Whats up fellas! My dad bought this 23 model T a few years ago and it has been sitting up and being used as storage (as u can see with the 55 ford hood), i was looking for some ideas to throw at him as far as how to build it. I did some searching and didn't see many people building 23's. Any ideas would be great. Thanks
OK Here is my opinion. And I stress its an opinion. I love 26-27 T coupes,I used to have one but never built it before I sold it. But, anything older than that is just too old to be a rod unless its a T bucket. I think you should sell it to a restorer or trade it for something later. You can't use any of the chassis so all you have to work with it the sheetmetal so I would get something else if it were me.
booo...I like the 25 and earlier T's quarter panels better than the 26-27 jmo. The 25 and down do have the narrower doors and lots of wood in the bodies, but they can be just as cool as the later with some work. Put it on an A frame and run a banger, early Ford or late and a 35 up banjo rear. This would look great keeping the hood and lose the fenders and 9" out of the roof
full fendered, stock body. HOT ROD chassis. big and little steel wheels with your favorite vintage Ford hubcaps. I'm not a flathead guy but a nice flathead would be cool, though if I owned it it would have the much hated sbc. early closed cars like that are super cool.
I know these are roadsters, but a coupe with this stance would be mean. http://www.jalopyjournal.com/forum/showthread.php?t=308741&highlight=gowjob http://www.jalopyjournal.com/forum/showthread.php?t=373532&highlight=gowjob
1) Take the body off and sell the rolling chassis/fenders to a T restorer. 2) Buy someone's unfinished T Bucket project and drop your coupe body on the chassis.
First step is to inspect the wood, if it is bad you will have a lot of work getting things right so the doods fit and slam shut properly. I'd vote to sell it to a restorer.
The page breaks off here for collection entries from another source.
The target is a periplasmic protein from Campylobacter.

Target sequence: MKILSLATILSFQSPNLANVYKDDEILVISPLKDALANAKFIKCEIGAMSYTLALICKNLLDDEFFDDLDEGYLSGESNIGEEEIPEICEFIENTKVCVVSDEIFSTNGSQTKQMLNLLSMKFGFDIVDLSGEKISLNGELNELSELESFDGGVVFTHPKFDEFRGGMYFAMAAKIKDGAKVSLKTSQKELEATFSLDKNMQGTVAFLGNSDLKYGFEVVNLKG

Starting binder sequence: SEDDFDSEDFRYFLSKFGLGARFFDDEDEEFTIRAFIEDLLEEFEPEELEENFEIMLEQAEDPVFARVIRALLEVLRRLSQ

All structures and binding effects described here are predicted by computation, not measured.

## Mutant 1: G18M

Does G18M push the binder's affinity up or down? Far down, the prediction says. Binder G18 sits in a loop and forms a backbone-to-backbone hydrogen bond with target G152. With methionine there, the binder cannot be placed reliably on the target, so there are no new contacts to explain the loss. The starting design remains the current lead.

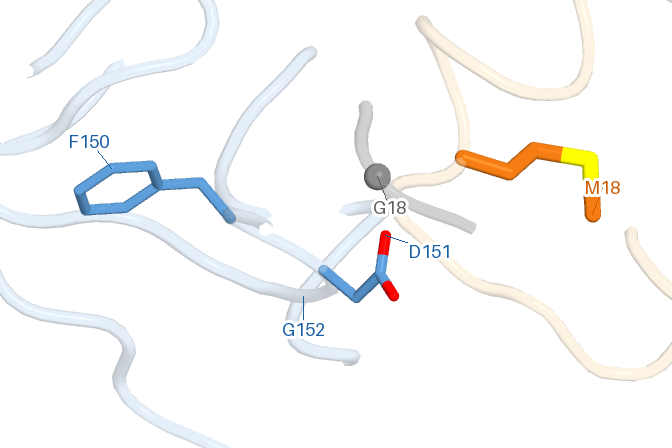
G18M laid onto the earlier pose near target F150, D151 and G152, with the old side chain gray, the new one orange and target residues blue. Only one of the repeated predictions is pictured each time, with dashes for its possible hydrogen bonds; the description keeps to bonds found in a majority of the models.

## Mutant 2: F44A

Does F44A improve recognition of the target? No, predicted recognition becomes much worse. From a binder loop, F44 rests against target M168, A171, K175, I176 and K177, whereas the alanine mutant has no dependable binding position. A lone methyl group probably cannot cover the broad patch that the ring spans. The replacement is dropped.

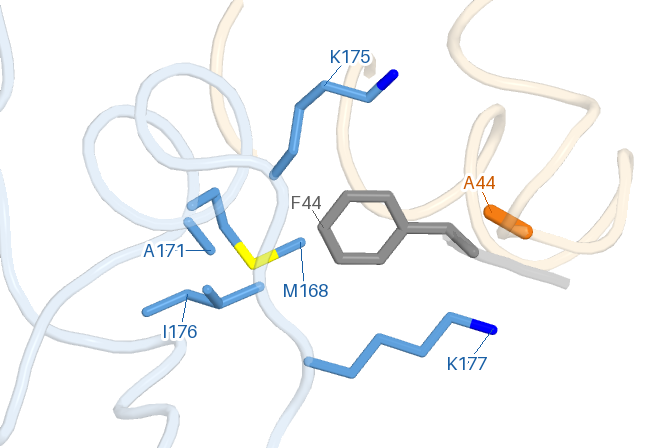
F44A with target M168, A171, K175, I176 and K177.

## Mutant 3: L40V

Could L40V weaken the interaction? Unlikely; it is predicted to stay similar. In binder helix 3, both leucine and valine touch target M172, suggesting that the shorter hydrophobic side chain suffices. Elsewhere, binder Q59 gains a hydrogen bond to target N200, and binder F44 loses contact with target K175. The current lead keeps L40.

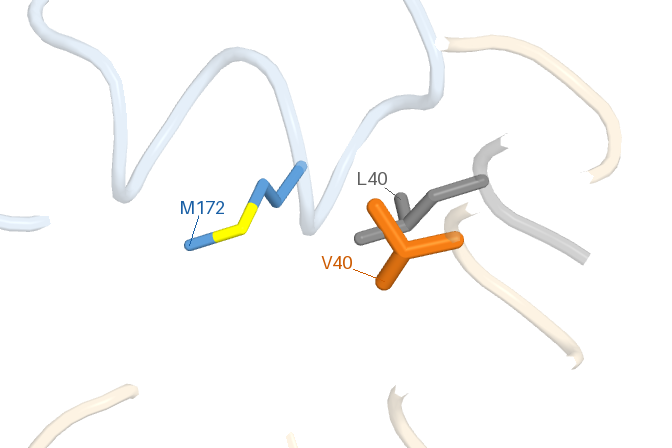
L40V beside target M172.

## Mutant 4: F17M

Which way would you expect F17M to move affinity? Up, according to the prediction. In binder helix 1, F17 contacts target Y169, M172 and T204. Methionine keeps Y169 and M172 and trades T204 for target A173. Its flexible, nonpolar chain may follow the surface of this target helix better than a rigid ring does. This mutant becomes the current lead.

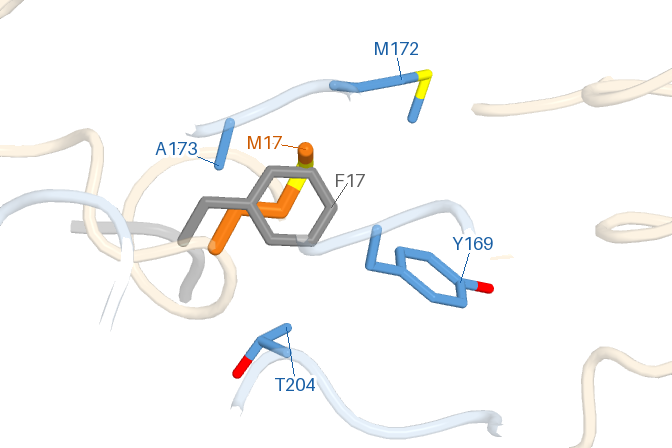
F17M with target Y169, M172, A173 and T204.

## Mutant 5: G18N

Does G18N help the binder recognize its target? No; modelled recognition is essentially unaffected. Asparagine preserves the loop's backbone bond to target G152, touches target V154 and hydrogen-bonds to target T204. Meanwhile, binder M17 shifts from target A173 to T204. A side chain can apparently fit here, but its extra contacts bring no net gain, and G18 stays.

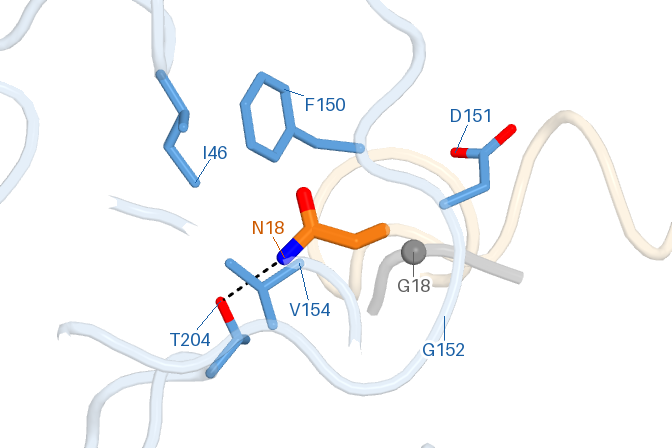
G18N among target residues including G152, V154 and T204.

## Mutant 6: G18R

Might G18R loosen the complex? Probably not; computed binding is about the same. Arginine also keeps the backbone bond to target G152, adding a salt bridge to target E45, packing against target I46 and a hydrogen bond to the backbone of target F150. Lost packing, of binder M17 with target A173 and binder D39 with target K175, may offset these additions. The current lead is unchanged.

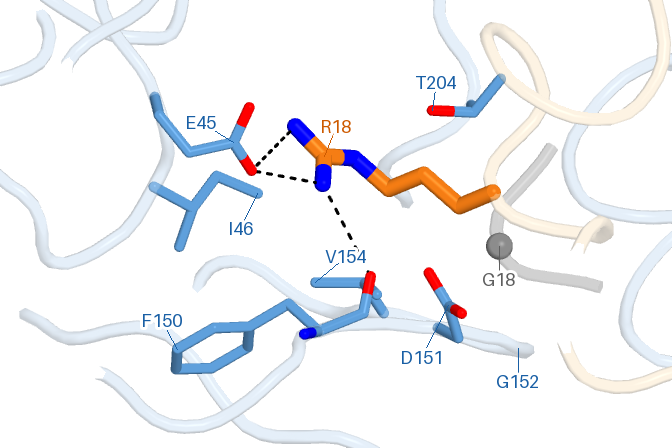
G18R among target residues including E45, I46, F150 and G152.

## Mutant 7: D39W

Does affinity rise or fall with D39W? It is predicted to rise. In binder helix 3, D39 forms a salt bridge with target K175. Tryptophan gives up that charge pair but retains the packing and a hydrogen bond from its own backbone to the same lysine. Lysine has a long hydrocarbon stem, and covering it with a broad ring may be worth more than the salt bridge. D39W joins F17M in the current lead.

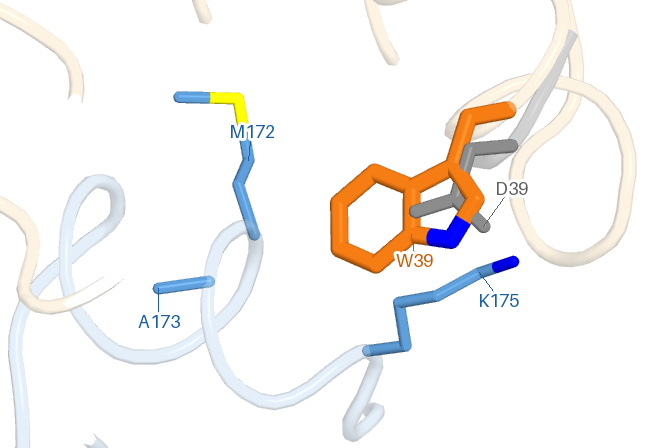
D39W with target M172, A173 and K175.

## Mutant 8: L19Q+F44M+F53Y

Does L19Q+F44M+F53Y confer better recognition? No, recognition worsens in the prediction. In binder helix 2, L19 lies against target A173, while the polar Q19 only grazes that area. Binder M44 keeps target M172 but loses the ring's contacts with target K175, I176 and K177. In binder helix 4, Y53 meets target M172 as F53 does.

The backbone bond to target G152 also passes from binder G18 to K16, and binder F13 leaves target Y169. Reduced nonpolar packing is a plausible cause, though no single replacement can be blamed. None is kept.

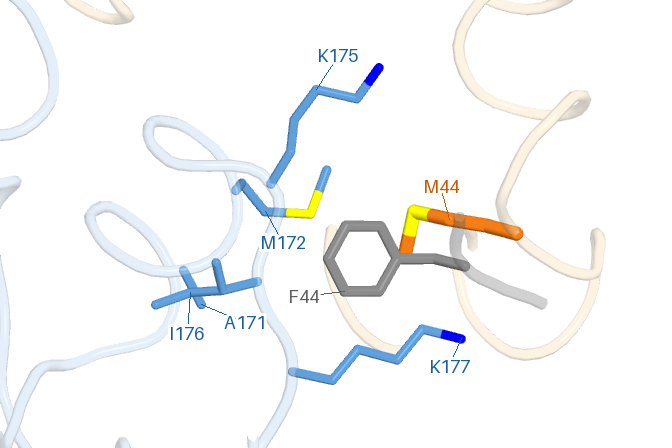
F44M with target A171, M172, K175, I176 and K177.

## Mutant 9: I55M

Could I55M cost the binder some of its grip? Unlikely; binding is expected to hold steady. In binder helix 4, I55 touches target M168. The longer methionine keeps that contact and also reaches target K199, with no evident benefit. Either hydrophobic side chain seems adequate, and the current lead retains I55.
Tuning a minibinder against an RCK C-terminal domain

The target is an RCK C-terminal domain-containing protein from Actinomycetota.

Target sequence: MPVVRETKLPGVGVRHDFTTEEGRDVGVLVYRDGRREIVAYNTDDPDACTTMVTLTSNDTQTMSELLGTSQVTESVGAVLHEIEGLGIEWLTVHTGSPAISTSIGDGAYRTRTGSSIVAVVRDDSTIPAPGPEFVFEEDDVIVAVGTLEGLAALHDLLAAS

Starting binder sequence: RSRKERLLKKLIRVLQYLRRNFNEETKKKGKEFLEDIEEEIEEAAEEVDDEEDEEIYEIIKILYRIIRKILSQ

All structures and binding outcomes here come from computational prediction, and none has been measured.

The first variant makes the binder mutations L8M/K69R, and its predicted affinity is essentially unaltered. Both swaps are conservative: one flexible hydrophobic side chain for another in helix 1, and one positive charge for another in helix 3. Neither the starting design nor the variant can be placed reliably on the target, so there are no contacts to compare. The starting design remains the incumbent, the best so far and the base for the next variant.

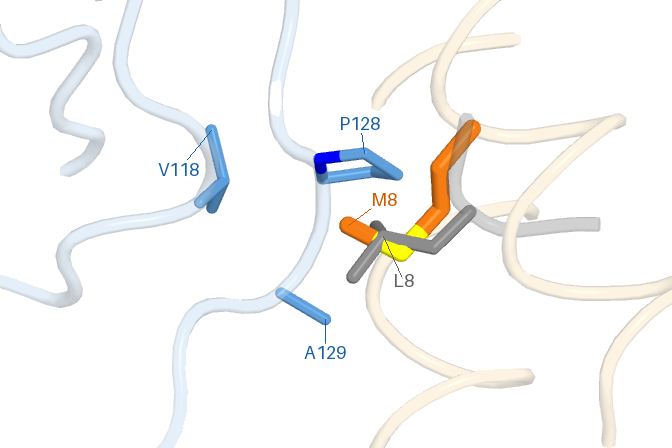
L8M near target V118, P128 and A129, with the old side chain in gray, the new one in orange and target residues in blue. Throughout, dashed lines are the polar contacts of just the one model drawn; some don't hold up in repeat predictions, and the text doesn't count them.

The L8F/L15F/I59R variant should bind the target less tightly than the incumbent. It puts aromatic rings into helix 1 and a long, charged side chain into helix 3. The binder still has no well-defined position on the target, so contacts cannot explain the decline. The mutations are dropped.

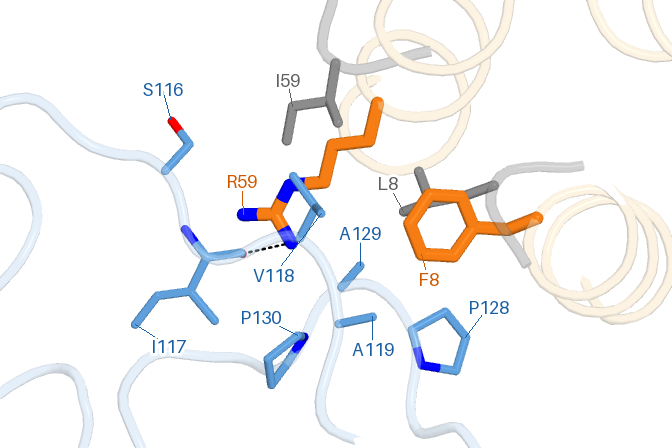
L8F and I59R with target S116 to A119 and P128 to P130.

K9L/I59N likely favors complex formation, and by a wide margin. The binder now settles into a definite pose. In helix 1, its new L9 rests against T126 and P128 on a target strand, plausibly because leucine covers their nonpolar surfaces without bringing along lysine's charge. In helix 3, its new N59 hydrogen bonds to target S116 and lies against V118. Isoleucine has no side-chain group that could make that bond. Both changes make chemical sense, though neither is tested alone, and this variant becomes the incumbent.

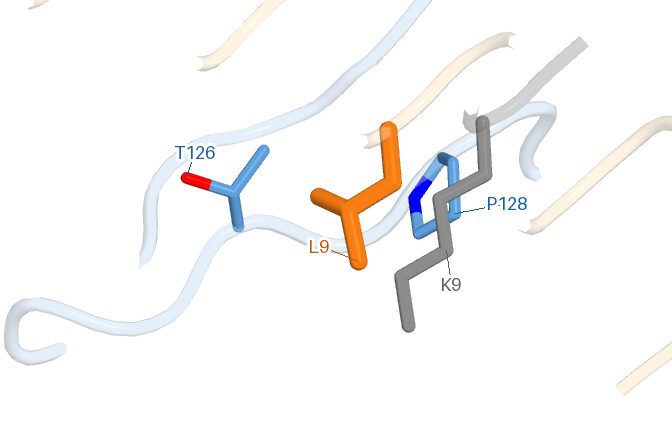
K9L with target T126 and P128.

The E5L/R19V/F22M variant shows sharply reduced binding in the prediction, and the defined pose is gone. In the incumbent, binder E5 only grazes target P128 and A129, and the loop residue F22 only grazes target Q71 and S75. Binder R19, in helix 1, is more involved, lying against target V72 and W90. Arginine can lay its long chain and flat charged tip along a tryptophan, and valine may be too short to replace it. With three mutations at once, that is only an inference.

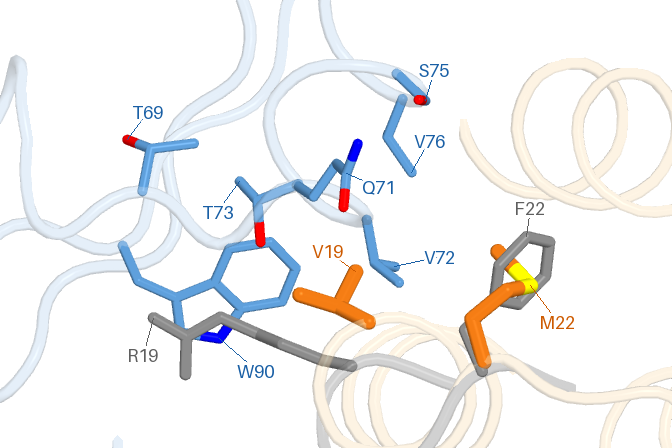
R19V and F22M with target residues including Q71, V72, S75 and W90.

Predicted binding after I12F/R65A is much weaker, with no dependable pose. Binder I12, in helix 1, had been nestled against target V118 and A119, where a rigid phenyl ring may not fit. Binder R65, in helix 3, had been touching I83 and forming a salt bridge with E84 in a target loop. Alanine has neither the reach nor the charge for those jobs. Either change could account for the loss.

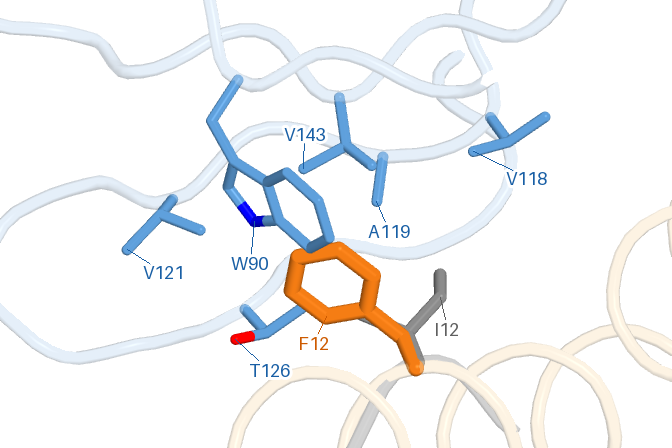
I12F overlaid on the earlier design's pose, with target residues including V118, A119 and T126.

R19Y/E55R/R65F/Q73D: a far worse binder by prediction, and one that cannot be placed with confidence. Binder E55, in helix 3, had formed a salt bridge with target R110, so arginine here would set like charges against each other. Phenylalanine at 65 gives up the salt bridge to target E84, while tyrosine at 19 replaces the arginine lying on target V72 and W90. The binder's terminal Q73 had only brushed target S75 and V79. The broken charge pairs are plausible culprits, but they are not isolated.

I helped my dad rebuild a 23 way back when ... it is a wooden body with a metal skin ... "The37Kid" photo brings back the old memories. I would sell to a restorer.
Leave the roof high but make the car low. In an age where everything old is chopped a car with enough head room for Abe Lincoln's stove pipe is a middle finger to prevailing contemporary kustom automotive fashion.